Required action -
The following data has a line with "Heavy-chain L52Y beside" and a line with "Interviewer: Is heavy-chain G50L". Write out exactly those lines and all the lines between them.

-- Supplied entries follows --

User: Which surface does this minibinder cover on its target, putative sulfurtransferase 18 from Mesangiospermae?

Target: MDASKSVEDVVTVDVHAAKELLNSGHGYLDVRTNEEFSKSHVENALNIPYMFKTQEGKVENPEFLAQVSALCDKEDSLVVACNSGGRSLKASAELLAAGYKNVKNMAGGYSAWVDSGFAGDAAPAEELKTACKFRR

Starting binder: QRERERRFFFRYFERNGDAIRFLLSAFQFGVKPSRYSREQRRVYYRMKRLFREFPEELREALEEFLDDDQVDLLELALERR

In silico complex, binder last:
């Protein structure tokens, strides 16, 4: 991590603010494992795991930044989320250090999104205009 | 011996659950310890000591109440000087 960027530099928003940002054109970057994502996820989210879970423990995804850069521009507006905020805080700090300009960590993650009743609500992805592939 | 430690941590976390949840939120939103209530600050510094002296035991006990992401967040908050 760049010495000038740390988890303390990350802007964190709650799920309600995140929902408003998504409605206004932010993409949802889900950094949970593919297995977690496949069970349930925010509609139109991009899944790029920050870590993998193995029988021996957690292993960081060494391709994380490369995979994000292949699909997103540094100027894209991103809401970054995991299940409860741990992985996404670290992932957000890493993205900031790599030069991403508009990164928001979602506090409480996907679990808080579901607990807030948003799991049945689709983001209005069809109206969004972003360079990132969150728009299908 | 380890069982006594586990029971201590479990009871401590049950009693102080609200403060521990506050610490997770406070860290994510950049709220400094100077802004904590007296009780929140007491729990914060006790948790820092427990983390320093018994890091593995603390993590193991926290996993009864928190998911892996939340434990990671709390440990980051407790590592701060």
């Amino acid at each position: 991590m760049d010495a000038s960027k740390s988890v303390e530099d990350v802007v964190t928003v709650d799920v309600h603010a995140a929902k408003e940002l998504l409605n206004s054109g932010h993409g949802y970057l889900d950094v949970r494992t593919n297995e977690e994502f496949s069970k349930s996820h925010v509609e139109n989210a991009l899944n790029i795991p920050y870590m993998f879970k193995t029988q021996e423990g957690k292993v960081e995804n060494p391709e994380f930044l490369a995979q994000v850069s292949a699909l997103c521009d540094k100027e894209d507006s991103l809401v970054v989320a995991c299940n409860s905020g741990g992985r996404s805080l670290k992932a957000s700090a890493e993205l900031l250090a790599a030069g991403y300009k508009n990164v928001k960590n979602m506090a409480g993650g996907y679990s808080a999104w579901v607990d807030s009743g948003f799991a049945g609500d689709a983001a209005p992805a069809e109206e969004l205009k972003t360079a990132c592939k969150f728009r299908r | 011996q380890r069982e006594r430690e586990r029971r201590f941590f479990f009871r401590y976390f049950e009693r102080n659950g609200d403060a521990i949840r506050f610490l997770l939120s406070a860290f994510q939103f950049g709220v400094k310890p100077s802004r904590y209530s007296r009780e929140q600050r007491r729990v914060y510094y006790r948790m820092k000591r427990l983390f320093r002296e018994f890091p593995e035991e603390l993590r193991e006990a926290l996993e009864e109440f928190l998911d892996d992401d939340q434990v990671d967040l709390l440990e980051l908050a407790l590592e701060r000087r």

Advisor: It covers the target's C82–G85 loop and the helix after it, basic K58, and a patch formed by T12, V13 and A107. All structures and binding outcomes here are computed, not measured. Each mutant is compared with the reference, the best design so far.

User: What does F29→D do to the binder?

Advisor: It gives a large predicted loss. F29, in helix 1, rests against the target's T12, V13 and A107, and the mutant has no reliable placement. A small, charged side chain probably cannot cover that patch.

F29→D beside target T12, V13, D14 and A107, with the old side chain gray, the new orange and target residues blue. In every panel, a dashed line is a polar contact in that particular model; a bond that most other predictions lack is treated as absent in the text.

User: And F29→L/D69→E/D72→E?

-- Supplied entries concluded --
-- Supplied entries follows --

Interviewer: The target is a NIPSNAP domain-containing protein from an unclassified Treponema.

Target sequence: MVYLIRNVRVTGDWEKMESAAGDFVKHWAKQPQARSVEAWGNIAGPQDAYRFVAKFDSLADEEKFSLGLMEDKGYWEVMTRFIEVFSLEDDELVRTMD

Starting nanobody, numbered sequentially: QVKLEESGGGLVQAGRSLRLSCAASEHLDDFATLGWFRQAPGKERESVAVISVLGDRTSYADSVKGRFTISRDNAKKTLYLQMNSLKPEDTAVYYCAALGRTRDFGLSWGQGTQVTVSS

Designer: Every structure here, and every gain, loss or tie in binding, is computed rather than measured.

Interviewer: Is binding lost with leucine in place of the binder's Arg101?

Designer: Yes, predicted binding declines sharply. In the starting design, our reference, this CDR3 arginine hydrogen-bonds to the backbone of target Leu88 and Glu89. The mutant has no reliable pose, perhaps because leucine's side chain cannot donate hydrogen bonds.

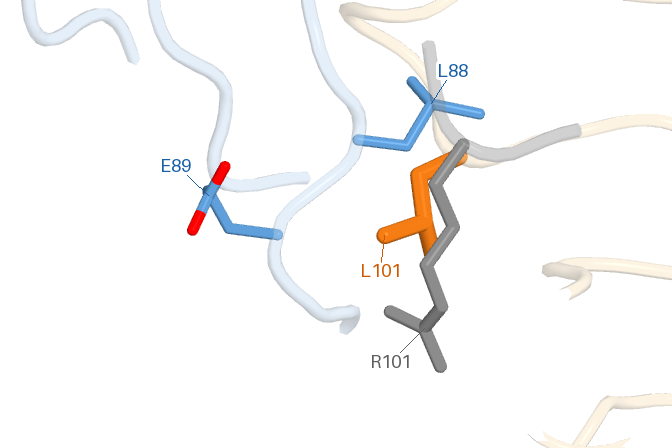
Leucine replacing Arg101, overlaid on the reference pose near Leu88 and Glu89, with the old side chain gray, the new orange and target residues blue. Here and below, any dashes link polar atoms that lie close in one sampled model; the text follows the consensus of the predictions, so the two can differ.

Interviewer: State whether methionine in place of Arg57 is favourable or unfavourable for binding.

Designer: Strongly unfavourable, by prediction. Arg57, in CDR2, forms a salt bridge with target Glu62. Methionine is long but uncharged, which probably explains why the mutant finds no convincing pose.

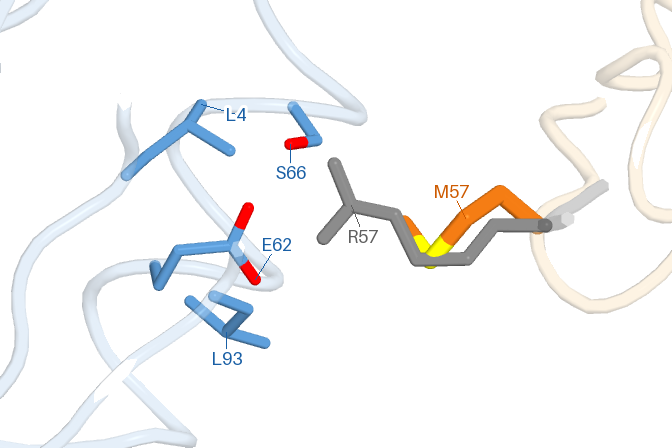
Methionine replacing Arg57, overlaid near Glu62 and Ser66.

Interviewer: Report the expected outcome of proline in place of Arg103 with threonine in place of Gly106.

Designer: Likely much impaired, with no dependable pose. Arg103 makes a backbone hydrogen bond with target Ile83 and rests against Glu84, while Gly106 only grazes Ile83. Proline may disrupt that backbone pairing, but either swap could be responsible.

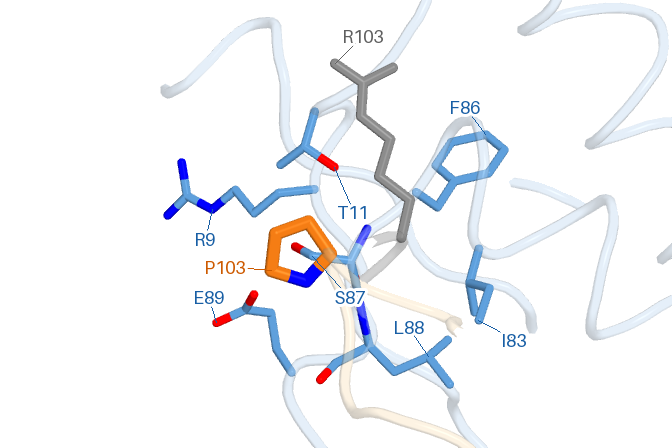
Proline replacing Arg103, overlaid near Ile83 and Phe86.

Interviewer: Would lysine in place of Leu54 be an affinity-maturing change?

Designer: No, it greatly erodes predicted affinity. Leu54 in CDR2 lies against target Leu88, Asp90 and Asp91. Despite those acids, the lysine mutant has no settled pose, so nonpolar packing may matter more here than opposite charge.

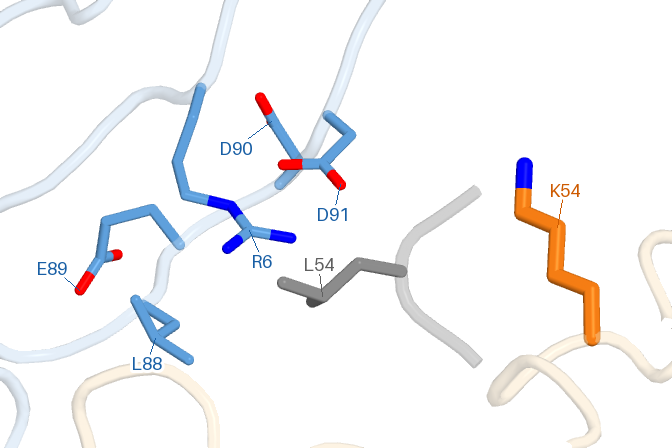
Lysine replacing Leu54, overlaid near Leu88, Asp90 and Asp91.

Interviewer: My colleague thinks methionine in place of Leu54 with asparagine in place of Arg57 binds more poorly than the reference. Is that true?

-- Supplied entries concluded --
-- Supplied entries follows --

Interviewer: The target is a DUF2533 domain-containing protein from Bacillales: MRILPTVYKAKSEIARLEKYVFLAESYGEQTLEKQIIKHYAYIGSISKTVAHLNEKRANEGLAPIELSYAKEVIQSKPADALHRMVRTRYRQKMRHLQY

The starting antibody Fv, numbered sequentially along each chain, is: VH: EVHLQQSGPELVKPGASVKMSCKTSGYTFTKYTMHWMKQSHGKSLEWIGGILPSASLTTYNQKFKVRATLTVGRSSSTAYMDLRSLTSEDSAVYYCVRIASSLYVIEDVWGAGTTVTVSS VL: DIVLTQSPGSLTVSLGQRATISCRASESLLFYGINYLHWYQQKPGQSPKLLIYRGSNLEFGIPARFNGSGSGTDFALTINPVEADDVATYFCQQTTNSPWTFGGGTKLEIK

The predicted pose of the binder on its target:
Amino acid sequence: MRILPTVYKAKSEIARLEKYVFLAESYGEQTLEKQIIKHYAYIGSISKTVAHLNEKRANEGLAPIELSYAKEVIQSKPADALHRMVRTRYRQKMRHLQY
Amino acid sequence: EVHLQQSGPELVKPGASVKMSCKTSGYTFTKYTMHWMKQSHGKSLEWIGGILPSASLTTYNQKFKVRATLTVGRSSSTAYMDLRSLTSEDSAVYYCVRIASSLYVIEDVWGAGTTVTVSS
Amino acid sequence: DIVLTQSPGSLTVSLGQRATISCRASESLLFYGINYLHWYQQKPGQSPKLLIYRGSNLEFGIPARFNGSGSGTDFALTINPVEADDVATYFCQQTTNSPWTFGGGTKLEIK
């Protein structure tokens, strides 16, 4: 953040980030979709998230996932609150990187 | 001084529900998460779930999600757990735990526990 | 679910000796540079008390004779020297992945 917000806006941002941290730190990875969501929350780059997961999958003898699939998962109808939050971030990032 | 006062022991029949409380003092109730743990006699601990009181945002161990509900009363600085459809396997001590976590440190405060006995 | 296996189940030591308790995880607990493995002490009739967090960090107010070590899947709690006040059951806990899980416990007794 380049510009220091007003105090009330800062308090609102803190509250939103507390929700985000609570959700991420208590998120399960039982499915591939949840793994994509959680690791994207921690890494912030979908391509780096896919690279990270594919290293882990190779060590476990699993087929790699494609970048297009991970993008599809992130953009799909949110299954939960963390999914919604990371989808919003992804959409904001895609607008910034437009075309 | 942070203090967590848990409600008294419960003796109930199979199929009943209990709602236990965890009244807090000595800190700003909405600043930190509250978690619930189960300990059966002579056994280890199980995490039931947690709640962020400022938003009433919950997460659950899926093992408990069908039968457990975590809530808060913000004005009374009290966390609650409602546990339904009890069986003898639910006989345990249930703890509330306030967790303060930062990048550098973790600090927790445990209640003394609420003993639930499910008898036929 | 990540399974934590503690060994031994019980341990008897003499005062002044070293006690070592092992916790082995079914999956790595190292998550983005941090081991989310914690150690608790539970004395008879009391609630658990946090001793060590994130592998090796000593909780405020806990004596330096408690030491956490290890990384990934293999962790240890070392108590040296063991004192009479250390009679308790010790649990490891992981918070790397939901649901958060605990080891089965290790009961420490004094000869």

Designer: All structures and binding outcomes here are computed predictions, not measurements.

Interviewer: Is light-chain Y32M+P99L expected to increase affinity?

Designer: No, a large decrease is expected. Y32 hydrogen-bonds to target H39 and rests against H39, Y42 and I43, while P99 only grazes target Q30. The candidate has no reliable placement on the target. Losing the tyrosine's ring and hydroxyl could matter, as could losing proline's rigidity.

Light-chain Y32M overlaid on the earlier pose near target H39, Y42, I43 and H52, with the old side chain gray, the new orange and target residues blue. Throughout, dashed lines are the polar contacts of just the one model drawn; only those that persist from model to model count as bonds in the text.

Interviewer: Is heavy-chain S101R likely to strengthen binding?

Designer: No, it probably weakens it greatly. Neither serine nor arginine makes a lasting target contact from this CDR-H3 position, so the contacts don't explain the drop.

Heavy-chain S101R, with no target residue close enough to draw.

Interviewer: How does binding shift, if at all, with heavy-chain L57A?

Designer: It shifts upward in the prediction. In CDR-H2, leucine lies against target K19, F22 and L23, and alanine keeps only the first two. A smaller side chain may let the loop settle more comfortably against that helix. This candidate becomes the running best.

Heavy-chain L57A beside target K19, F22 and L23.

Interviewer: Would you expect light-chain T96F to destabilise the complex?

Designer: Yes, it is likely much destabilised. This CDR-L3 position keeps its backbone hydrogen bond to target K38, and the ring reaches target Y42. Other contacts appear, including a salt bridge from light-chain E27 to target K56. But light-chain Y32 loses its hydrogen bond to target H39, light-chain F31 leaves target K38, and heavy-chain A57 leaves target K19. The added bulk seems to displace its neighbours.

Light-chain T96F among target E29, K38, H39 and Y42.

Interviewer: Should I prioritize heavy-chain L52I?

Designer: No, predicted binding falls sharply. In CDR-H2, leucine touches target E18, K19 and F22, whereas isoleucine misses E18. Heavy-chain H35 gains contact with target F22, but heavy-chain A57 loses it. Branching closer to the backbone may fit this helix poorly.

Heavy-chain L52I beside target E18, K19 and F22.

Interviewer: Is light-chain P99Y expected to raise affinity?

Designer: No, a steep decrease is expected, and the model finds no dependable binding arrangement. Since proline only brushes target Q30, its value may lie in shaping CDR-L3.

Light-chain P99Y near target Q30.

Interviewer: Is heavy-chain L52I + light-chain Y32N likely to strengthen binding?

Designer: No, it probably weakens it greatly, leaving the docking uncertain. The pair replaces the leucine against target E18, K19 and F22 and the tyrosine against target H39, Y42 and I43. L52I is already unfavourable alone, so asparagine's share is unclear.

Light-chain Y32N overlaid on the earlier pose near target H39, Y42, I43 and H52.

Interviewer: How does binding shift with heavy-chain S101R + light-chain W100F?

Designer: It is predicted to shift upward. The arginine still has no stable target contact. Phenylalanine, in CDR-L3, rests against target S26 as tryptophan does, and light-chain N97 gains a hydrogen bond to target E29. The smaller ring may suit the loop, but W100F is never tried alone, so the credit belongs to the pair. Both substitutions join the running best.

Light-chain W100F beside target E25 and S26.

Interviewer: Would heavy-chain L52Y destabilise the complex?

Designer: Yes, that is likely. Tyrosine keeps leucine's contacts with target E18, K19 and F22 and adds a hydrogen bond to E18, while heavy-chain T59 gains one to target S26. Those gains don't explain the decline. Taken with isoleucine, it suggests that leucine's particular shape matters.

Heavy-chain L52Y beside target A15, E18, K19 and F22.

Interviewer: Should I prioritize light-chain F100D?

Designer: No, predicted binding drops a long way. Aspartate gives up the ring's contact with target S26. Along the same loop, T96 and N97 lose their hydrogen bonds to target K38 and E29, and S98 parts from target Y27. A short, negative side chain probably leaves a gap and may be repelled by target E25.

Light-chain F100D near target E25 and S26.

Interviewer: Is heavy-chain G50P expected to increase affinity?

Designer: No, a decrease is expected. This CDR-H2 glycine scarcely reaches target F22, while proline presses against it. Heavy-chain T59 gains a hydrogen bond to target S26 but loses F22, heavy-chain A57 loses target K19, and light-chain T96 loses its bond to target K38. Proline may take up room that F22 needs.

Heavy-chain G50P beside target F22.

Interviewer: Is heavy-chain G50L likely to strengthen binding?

-- Supplied entries concluded --

Task solution -
Heavy-chain L52Y beside target A15, E18, K19 and F22.

Interviewer: Should I prioritize light-chain F100D?

Designer: No, predicted binding drops a long way. Aspartate gives up the ring's contact with target S26. Along the same loop, T96 and N97 lose their hydrogen bonds to target K38 and E29, and S98 parts from target Y27. A short, negative side chain probably leaves a gap and may be repelled by target E25.

Light-chain F100D near target E25 and S26.

Interviewer: Is heavy-chain G50P expected to increase affinity?

Designer: No, a decrease is expected. This CDR-H2 glycine scarcely reaches target F22, while proline presses against it. Heavy-chain T59 gains a hydrogen bond to target S26 but loses F22, heavy-chain A57 loses target K19, and light-chain T96 loses its bond to target K38. Proline may take up room that F22 needs.

Heavy-chain G50P beside target F22.

Interviewer: Is heavy-chain G50L likely to strengthen binding?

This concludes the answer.